▶ _Exercise goal_: Scan the data below and copy each line where "this" occurs.

Items listed in a dataset:
----

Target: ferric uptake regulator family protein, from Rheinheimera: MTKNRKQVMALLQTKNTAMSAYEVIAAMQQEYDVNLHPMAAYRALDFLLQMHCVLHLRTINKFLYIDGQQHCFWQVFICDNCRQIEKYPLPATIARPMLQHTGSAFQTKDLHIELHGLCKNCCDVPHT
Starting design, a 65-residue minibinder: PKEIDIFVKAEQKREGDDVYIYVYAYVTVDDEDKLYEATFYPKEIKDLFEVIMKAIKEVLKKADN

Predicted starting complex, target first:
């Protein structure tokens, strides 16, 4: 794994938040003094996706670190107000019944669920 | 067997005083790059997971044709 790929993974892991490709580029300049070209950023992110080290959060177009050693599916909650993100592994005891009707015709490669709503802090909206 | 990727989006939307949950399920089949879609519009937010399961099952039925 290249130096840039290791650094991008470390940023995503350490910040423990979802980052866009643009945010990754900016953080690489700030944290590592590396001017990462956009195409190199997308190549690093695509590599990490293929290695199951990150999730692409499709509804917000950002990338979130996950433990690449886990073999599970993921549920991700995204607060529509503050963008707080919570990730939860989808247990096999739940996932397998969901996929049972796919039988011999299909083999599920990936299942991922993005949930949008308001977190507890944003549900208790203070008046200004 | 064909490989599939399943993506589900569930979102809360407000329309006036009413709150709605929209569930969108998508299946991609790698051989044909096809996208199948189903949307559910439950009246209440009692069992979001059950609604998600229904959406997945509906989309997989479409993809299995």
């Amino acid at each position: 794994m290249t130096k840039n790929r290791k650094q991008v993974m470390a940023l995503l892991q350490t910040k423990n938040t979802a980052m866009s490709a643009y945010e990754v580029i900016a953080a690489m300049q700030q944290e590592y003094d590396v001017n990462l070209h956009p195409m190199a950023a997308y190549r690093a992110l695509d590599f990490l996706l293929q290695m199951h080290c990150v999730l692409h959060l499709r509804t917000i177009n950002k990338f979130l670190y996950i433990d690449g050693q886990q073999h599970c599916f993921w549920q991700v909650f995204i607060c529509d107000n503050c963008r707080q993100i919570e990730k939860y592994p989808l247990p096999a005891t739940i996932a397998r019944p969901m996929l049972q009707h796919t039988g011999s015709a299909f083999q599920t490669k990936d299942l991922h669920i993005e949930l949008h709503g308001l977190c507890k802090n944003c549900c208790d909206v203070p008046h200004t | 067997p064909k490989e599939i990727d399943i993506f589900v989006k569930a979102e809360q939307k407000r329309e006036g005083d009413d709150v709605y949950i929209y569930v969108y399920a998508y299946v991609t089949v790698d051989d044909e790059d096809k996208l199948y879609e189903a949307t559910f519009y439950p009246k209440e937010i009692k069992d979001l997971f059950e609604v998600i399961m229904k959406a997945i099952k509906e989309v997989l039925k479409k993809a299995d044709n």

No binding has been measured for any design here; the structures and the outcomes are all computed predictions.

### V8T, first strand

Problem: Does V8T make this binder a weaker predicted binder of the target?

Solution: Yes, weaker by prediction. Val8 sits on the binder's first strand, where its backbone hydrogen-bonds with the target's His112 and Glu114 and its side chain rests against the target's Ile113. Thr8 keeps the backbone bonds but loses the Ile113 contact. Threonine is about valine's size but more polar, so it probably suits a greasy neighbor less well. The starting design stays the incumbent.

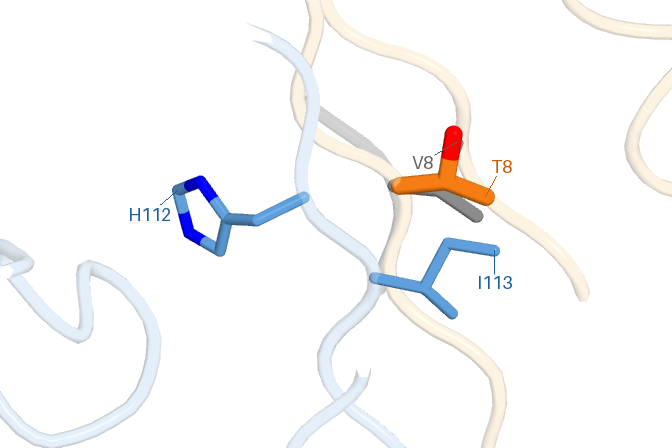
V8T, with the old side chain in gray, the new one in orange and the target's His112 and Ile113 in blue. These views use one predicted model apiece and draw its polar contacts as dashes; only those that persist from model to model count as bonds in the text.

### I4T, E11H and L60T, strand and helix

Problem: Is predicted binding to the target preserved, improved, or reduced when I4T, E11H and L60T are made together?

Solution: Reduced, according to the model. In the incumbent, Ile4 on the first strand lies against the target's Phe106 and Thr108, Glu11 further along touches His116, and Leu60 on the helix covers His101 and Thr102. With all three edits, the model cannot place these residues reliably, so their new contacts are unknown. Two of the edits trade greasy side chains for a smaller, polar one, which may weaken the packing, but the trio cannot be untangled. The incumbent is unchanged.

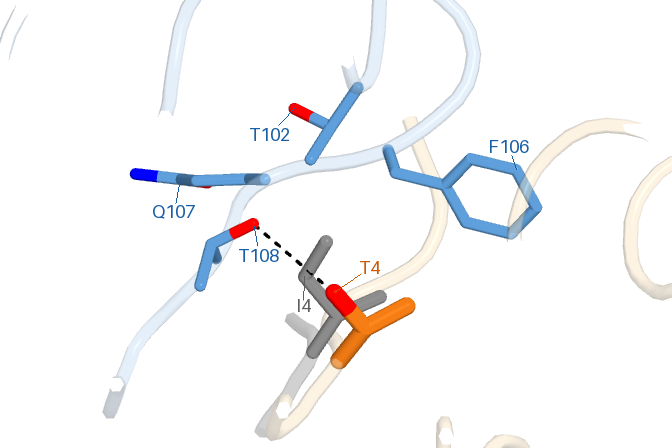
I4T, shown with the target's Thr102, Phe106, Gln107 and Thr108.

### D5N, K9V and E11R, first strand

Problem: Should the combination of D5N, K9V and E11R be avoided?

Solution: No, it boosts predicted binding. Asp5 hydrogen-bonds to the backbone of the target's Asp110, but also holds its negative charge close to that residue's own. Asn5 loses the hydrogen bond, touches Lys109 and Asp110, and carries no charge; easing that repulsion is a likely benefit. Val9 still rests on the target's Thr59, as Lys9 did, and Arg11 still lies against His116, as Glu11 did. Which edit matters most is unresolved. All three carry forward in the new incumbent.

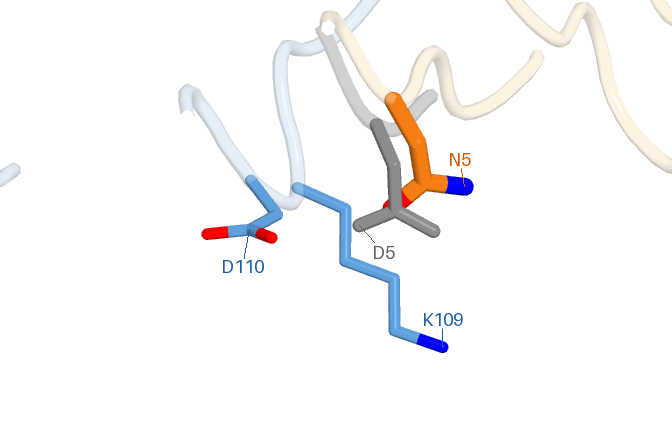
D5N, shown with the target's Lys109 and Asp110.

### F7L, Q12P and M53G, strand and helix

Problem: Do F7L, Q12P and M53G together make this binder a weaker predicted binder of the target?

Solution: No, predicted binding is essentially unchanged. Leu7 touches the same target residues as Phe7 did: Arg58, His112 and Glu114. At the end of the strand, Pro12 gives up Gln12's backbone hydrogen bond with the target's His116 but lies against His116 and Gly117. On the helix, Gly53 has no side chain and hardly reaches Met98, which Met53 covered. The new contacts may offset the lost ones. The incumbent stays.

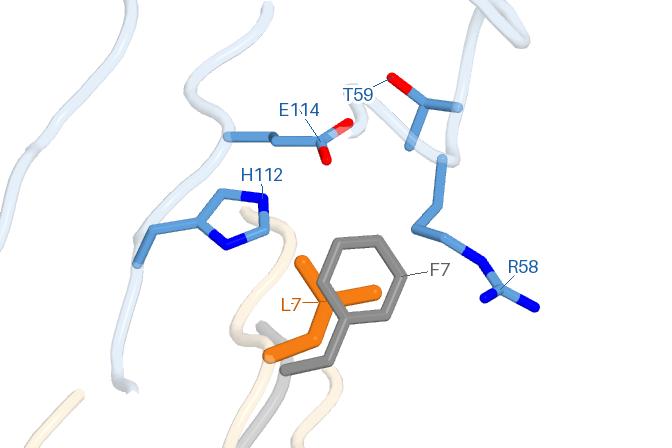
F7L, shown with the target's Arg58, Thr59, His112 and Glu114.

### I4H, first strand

----

▶ _Answer space_:
Problem: Does V8T make this binder a weaker predicted binder of the target?
Problem: Do F7L, Q12P and M53G together make this binder a weaker predicted binder of the target?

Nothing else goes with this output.